The finale featured laser effects by Laserium.

==Music==
The score for American Pop was composed by Lee Holdridge. As the result of his reputation as an innovator of adult animation, Bakshi was able to acquire the rights to an extensive soundtrack, including songs by Bob Dylan, Jefferson Airplane, Janis Joplin, The Doors, George Gershwin, The Mamas & the Papas, Herbie Hancock, Lou Reed and Louis Prima, for under $1,000,000 in permissions fees. Due to music clearance issues, the film was not released on home video until 1998.

===Track listing===
====Side A====
1. "Hell Is for Children" (Neil Giraldo, Pat Benatar, Roger Capps) – Pat Benatar
2. "Summertime" – Big Brother and the Holding Company
3. "California Dreamin'" – The Mamas & the Papas
4. "This Train" – Peter, Paul and Mary
5. "Somebody to Love" – Marcy Levy

====Side B====
1. "Purple Haze" – The Jimi Hendrix Experience
2. "Take Five" – The Dave Brubeck Quartet
3. "You Send Me" – Sam Cooke
4. "Turn Me Loose" – Fabian Forte
5. "People Are Strange" – The Doors

==Reception and legacy==
The film was a success upon its February 12, 1981, release.

===Retrospective reviews===
On Rotten Tomatoes, the film has an approval rating of 65% based on 20 reviews, with an average rating of 5.90/10. Metacritic, which uses a weighted average, assigned the a score of 57 out of 100, based on 8 critics, indicating "mixed or average" reviews.

Ain't It Cool News head writer Harry Knowles wrote that American Pop was his favorite Ralph Bakshi film.
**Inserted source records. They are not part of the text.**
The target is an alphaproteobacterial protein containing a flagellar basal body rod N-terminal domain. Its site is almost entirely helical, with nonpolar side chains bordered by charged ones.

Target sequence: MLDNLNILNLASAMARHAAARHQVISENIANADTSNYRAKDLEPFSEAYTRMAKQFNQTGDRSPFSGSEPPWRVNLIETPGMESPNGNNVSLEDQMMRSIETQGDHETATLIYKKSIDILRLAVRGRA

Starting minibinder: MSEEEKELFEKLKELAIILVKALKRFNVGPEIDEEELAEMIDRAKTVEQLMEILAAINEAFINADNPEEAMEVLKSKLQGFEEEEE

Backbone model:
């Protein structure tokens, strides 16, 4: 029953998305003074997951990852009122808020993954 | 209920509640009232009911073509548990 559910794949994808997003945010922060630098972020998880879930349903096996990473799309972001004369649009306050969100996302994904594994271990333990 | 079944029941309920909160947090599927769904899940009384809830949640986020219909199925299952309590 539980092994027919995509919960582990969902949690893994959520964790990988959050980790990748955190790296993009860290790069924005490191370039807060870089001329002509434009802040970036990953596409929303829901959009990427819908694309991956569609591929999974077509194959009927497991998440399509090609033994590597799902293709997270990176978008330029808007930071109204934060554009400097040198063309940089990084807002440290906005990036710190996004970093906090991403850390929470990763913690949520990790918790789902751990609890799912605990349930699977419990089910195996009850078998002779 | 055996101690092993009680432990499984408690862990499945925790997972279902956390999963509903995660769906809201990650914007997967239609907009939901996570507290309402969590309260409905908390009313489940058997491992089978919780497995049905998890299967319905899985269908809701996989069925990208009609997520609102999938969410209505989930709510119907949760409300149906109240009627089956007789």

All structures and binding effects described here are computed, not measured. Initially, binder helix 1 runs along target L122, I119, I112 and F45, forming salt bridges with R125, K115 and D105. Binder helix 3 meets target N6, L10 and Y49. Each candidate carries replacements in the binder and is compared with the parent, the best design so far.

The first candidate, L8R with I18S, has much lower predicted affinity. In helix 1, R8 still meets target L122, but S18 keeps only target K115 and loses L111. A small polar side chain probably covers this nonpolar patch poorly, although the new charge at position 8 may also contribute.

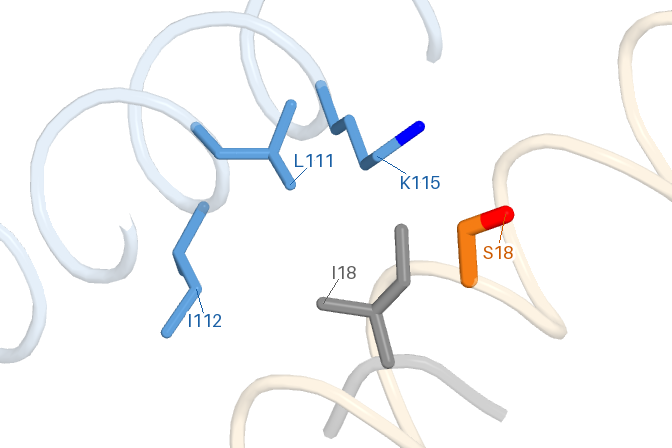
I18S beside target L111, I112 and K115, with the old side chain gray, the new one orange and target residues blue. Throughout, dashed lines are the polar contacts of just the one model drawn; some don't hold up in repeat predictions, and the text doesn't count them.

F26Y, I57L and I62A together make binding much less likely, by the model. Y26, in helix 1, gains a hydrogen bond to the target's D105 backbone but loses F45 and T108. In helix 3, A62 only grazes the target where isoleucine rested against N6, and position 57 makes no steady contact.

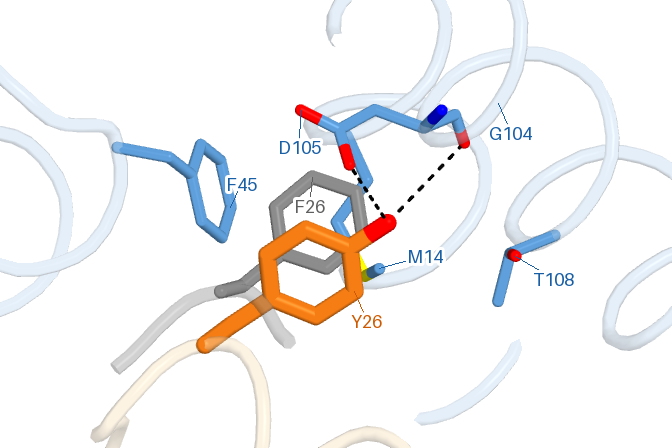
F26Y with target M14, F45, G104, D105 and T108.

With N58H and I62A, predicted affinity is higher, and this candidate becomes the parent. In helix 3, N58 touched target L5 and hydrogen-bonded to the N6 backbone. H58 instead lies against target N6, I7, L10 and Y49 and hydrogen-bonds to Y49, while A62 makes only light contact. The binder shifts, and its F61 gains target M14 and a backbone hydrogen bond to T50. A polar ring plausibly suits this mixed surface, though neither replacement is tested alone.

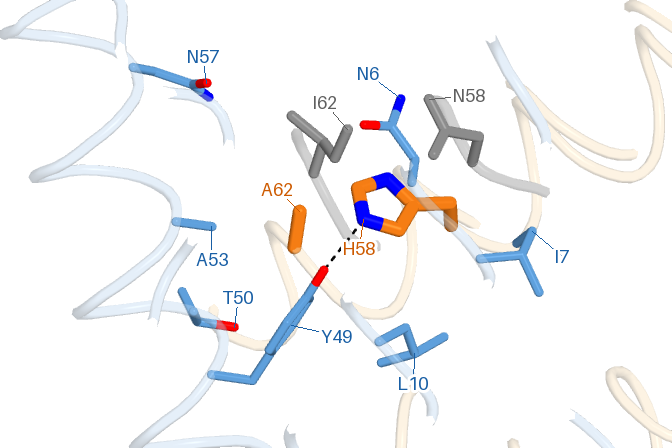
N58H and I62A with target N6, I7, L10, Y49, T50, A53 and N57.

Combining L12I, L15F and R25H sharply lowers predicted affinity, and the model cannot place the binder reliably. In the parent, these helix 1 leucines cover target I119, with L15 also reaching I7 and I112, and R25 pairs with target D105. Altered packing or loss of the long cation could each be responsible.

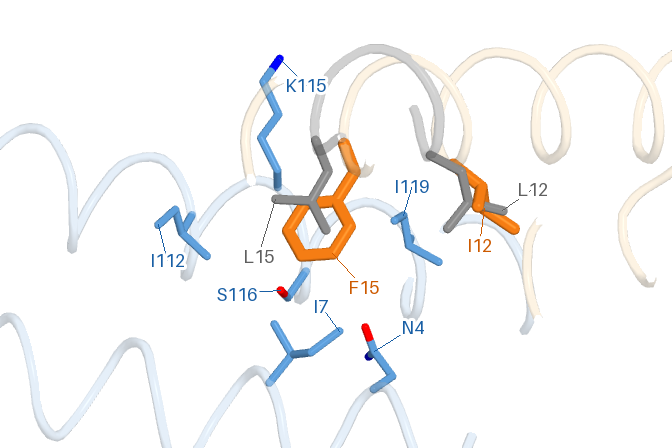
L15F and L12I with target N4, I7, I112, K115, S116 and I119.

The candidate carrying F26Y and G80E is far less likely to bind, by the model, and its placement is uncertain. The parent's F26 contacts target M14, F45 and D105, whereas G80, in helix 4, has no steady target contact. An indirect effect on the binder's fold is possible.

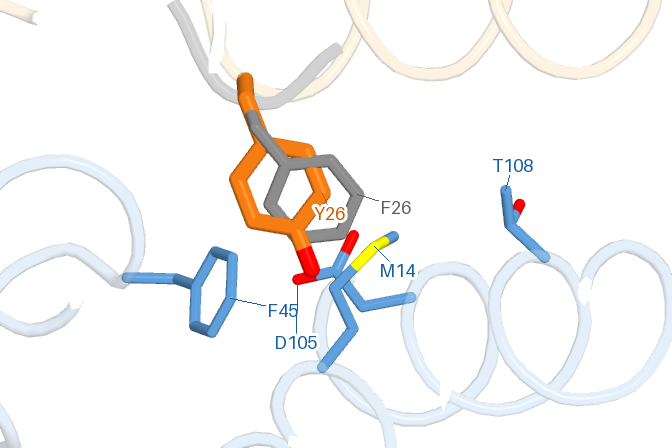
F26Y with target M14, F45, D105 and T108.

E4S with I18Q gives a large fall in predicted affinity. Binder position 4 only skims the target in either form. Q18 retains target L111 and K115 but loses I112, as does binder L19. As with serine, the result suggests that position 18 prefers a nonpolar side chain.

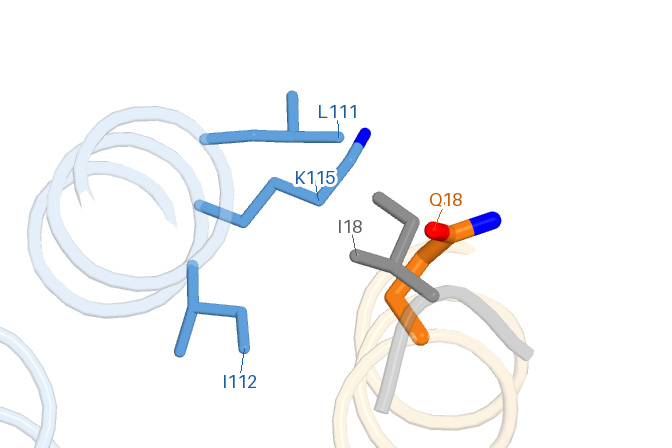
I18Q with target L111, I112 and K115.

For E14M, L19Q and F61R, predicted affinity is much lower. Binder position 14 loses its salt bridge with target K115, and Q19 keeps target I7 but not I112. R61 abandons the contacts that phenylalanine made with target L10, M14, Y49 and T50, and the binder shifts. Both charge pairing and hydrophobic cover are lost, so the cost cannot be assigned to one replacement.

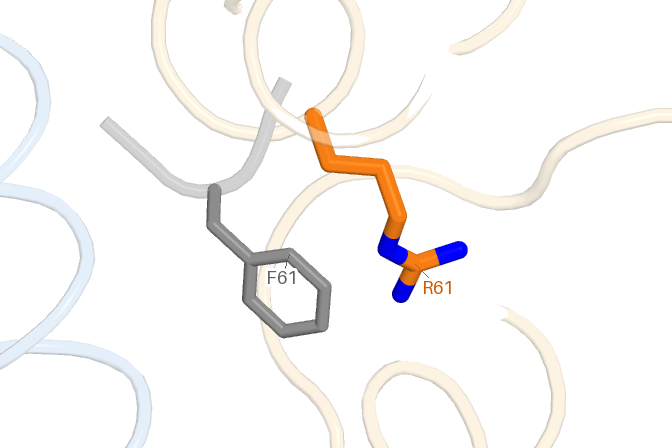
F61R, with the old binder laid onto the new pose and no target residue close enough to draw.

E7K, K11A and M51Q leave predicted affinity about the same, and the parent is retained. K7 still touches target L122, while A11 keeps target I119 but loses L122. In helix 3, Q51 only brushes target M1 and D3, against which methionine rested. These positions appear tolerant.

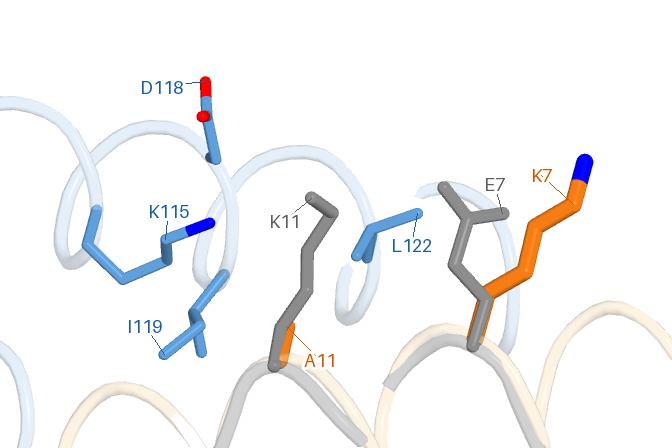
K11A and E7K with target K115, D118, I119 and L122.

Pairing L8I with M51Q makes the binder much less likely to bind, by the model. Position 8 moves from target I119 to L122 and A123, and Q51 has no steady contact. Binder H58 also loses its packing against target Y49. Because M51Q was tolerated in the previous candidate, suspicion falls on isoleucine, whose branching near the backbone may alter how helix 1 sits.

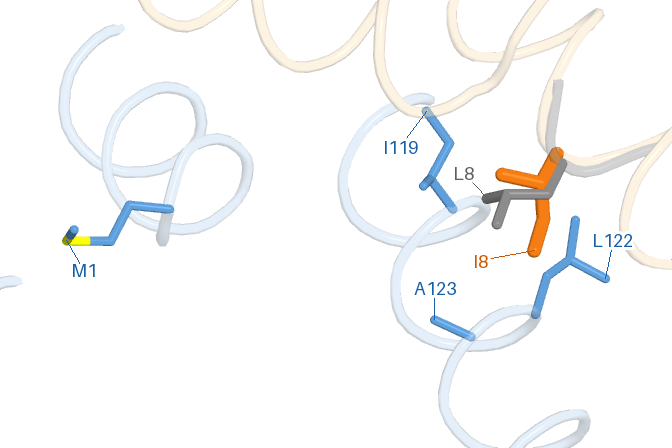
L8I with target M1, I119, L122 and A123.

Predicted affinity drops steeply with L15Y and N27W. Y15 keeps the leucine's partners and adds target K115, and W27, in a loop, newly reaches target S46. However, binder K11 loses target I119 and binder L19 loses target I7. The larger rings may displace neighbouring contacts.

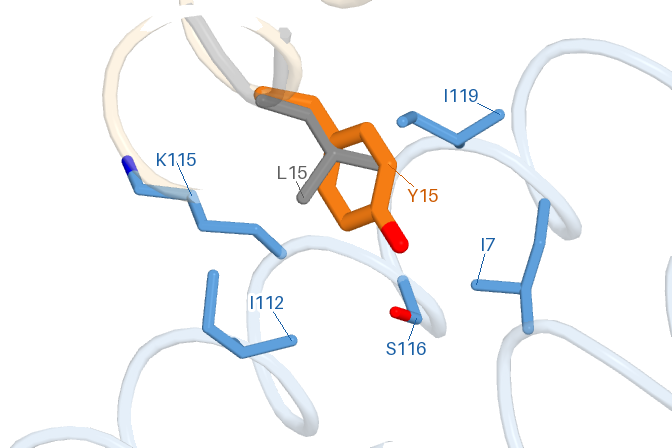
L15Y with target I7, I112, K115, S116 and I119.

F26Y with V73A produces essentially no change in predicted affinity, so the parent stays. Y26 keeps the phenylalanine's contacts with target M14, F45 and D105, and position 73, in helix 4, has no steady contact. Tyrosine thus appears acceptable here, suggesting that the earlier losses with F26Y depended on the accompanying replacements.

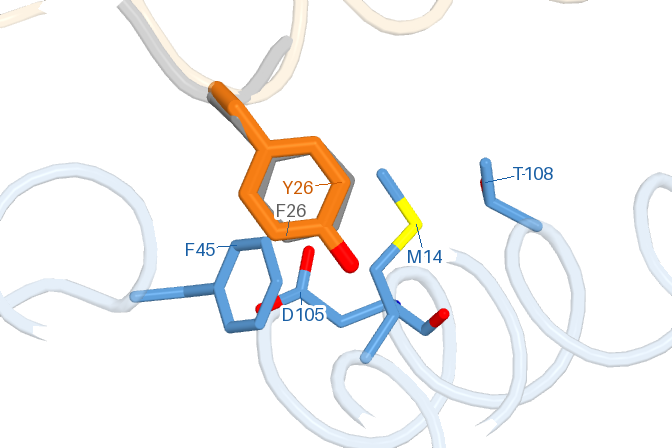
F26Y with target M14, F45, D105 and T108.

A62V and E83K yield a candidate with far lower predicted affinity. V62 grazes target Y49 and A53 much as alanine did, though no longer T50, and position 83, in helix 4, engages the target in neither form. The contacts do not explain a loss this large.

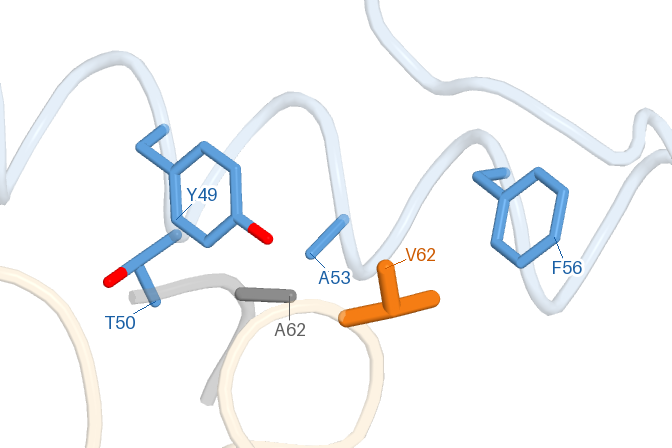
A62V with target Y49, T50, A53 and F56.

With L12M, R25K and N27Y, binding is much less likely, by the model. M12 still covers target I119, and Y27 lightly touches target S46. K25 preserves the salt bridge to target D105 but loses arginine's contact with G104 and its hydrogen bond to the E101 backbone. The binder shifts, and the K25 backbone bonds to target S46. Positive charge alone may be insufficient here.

Slate magazine said the film was a "rock-star epic, a cartoon movie for and about grown-ups, in both style and substance."

Michael Barrier, an animation historian, described American Pop as one of two films that demonstrated "that Bakshi was utterly lacking in the artistic self-discipline that might have permitted him to outgrow his limitations." Conversely, Jerry Beck called it "one of Bakshi's best films".

In 2008, director Hype Williams and Kanye West paid tribute to the film in the music video for West's single "Heartless", which featured use of rotoscoped animation and references to scenes and backgrounds from the film.

On January 12, 2014, at The Egyptian Theatre in Hollywood, California, there was a special screening of American Pop with actors Ron Thompson and Mews Small in attendance, it was the first time lead actor Ron Thompson had ever introduced the film before a live audience.

At the Aero Theatre in Santa Monica, California on March 27, 2015, there was a screening of American Pop with director Ralph Bakshi, Ron Thompson and Mews Small attending.